NASHVILLE, Tenn. (BP)–Southern Baptist ethicist Richard Land believe its “nuts” to believe that President Obama isn’t a natural-born citizen, and Land believed that before the president released his long-form birth certificate.
Land, president of the Southern Baptist Ethics & Religious Liberty Commission, made the comment during an April 24 broadcast of ABC’s “This Week with Christiane Amanpour.” Amanpour had asked Land why “people like yourself” don’t challenge birther rumors about Obama.
“I do. I do all the time,” Land said. “I say the idea that he wasn’t born in Hawaii, and the idea that he’s a Muslim is just flat nuts.”
Earlier in the broadcast, Amanpour had pointed to a poll showing 18 percent of the country believing Obama is Muslim.
“I think they’re irrational, and a little imbalanced,” Land said. “I have no doubt whatsoever that Barack Obama is a very typical 21st century mainline Protestant.”
Obama’s short-form birth certificate, long-form birth certificate, and a 1961 birth announcement in the Honolulu Star Bulletin all say he was born in Hawaii. The birth announcement information came directly from the state’s health department in 1961, the newspaper has said.
‘GAY MARRIAGE’ DIES IN R.I. — Rhode Island Democratic House Speaker Gordon Fox has abandoned his plans to push “same-sex marriage” legislation during this session, which ends in June. Instead, Fox, who is openly gay, said he will support civil union legislation that could be introduced this week. Civil unions provide the benefits of marriage to same-sex couples without using the word “marriage.”
“Civil unions are a judicial stepping stone to same-sex marriage,” Chris Plante, director of the Rhode Island chapter of NOM, told the Associated Press. “We’ll see what he (Fox) comes up with, but we have grave misgivings.”
In at least three states, civil unions have been used as a stepping stone to “gay marriage.”
Meanwhile, the Minnesota legislature is considering a bill that would allow residents to vote in 2012 on a constitutional amendment defining marriage as the union of one man and one woman.

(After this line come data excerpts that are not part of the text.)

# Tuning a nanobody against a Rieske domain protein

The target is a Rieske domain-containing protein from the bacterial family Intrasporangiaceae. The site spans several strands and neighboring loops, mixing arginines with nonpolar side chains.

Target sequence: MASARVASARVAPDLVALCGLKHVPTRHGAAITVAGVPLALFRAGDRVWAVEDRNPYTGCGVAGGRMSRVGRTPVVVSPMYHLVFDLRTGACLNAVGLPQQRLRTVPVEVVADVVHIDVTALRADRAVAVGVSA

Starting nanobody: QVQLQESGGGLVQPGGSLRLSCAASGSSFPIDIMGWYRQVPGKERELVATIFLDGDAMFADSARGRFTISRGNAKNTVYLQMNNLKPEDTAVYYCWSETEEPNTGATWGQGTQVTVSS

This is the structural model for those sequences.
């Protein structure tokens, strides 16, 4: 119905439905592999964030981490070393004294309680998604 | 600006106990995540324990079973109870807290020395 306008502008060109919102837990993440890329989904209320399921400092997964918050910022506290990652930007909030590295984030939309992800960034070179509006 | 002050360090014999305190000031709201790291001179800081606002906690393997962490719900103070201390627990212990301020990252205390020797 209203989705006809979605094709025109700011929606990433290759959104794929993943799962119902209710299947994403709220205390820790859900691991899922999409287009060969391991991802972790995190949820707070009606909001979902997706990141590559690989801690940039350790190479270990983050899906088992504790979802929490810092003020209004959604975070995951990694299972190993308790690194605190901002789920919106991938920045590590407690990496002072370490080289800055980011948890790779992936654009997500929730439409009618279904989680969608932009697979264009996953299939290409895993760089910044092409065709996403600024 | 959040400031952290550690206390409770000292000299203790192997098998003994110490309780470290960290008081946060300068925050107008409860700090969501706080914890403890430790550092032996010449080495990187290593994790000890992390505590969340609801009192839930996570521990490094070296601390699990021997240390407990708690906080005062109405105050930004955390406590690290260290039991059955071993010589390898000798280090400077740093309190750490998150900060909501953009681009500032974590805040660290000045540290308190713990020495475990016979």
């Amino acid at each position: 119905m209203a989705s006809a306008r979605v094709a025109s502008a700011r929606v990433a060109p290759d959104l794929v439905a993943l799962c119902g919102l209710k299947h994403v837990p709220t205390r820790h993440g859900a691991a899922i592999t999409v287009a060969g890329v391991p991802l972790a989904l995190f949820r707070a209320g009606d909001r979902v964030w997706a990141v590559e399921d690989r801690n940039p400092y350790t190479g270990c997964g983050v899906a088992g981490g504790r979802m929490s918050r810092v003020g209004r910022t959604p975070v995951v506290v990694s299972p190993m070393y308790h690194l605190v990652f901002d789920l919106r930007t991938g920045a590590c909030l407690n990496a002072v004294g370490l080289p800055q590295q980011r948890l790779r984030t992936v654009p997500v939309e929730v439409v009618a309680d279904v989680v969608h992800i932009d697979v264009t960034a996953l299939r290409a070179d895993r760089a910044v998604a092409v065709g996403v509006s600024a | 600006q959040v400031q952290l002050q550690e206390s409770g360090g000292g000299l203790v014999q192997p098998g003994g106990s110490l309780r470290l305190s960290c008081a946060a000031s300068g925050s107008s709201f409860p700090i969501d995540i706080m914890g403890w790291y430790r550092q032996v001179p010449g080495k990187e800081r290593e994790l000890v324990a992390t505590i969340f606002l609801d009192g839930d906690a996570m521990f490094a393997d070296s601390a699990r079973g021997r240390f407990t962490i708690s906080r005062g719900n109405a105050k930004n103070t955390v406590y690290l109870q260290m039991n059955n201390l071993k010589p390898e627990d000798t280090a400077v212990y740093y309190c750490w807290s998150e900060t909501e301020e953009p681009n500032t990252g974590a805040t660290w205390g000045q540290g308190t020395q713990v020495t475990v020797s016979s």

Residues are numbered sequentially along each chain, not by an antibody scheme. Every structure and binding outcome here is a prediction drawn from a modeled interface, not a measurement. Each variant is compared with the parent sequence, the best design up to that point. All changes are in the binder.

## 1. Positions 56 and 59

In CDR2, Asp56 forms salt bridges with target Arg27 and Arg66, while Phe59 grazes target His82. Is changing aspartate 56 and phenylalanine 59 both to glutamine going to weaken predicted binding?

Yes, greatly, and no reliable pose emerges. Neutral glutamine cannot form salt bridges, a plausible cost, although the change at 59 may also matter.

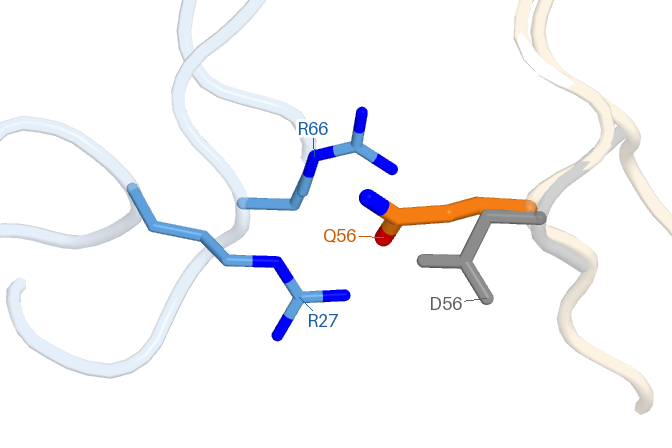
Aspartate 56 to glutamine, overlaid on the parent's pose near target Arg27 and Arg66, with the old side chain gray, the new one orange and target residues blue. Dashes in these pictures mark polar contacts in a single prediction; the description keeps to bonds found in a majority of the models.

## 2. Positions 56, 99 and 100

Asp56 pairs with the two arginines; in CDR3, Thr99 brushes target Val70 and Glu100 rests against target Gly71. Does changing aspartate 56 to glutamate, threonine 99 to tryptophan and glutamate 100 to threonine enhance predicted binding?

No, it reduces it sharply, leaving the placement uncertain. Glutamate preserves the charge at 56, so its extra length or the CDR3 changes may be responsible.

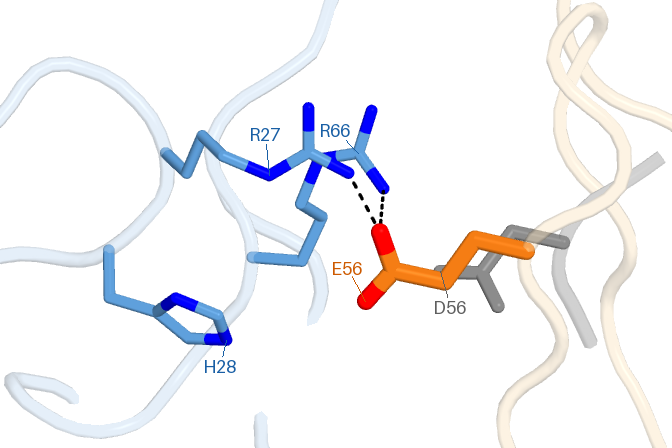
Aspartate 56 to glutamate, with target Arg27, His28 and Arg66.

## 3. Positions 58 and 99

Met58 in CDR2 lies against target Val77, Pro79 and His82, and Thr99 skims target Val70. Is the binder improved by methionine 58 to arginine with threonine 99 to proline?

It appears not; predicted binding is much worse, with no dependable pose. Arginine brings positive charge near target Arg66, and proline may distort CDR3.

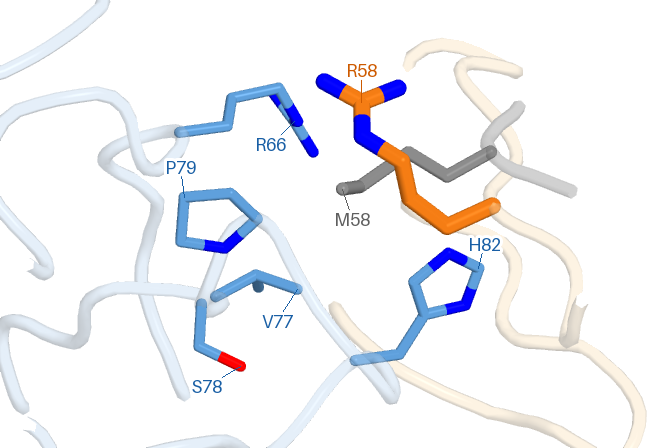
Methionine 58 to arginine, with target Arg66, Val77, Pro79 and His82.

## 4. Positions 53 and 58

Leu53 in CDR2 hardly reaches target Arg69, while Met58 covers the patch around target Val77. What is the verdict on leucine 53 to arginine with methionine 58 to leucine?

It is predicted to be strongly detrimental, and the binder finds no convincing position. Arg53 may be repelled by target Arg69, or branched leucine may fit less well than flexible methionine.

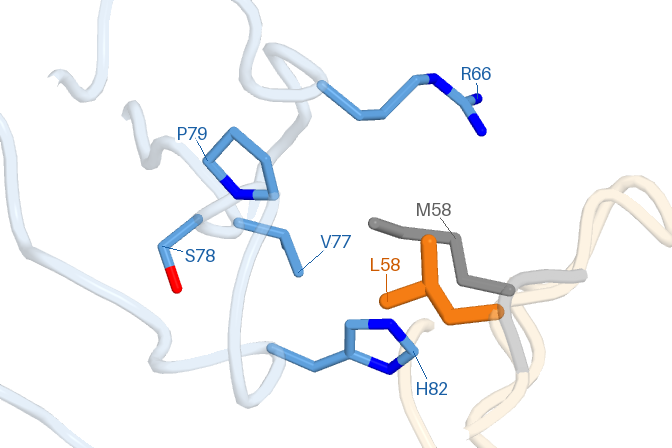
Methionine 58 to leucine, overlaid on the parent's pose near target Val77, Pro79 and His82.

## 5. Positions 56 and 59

In order to go to voters, the legislation would require majority support in both chambers.
According to a statewide poll released by the Minnesota Family Council and the National Organization for Marriage, 74 percent of Minnesotans believe the people should decide the definition of marriage.
Compiled by Michael Foust, associate editor of Baptist Press. The item about Minnesota and Rhode Island is an edited story from World News Service.